## TASK BRIEF
Copies of all lines that contain "site" are needed; take them from the data below.

** Opening SUPPLIED DATA block **

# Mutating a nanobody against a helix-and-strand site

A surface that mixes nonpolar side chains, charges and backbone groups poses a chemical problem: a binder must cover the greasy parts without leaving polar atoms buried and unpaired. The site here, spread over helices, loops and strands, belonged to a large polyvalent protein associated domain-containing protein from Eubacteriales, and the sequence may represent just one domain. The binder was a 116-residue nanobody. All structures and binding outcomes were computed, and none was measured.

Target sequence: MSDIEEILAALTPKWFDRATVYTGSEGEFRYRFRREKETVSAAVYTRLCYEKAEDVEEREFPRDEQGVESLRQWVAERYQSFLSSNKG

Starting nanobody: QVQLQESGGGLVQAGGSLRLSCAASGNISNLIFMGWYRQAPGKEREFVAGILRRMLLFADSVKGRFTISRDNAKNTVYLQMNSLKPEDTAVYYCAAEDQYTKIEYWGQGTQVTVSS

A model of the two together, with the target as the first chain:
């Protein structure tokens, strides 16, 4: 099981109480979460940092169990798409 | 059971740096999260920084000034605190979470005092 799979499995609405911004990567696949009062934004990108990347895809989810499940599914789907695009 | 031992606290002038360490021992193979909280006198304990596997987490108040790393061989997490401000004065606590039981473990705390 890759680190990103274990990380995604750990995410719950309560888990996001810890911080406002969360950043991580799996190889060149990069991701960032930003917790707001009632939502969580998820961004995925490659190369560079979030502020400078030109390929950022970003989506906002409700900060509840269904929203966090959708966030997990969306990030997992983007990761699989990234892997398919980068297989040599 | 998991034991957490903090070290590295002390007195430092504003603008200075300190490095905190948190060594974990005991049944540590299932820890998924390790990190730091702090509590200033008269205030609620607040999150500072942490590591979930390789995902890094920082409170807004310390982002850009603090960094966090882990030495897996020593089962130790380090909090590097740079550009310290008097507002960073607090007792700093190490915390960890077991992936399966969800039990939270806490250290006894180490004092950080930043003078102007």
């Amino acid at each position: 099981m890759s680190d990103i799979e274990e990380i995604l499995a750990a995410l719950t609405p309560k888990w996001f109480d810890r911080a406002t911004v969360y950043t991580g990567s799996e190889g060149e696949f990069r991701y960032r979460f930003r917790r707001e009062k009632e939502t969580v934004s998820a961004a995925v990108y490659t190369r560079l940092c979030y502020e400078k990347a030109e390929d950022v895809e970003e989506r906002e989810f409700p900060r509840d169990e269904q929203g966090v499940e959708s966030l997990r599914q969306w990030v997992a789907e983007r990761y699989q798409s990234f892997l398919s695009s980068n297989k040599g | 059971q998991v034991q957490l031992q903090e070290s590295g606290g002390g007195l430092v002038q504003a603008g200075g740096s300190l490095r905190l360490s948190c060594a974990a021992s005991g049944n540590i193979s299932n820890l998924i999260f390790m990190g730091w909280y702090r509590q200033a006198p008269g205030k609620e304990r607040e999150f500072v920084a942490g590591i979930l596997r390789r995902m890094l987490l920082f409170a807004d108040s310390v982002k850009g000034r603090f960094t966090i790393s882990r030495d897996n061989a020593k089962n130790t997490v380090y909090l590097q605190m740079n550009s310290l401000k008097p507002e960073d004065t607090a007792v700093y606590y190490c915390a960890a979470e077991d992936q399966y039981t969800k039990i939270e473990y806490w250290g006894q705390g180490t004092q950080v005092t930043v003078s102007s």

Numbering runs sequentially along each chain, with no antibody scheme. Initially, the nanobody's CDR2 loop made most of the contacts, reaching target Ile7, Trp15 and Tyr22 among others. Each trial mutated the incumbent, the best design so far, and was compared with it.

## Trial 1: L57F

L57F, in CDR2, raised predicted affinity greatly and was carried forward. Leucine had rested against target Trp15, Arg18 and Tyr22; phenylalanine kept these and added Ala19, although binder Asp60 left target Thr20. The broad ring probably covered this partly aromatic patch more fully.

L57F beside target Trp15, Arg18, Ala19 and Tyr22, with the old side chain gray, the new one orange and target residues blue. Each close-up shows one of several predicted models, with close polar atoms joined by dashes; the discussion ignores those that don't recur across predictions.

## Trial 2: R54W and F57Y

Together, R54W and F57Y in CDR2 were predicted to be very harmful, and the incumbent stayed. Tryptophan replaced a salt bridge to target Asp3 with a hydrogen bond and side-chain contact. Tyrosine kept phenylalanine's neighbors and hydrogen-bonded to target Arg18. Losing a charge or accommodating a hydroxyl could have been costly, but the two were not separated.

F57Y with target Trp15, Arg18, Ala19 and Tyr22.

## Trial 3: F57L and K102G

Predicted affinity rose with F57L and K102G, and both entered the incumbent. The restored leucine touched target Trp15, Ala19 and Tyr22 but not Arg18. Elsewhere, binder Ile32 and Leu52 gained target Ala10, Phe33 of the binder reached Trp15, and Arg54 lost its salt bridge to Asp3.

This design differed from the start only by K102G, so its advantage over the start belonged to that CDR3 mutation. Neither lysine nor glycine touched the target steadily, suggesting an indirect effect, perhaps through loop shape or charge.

** Closing SUPPLIED DATA block **

## RESPONSE TO THE TASK
# Mutating a nanobody against a helix-and-strand site
A surface that mixes nonpolar side chains, charges and backbone groups poses a chemical problem: a binder must cover the greasy parts without leaving polar atoms buried and unpaired. The site here, spread over helices, loops and strands, belonged to a large polyvalent protein associated domain-containing protein from Eubacteriales, and the sequence may represent just one domain. The binder was a 116-residue nanobody. All structures and binding outcomes were computed, and none was measured.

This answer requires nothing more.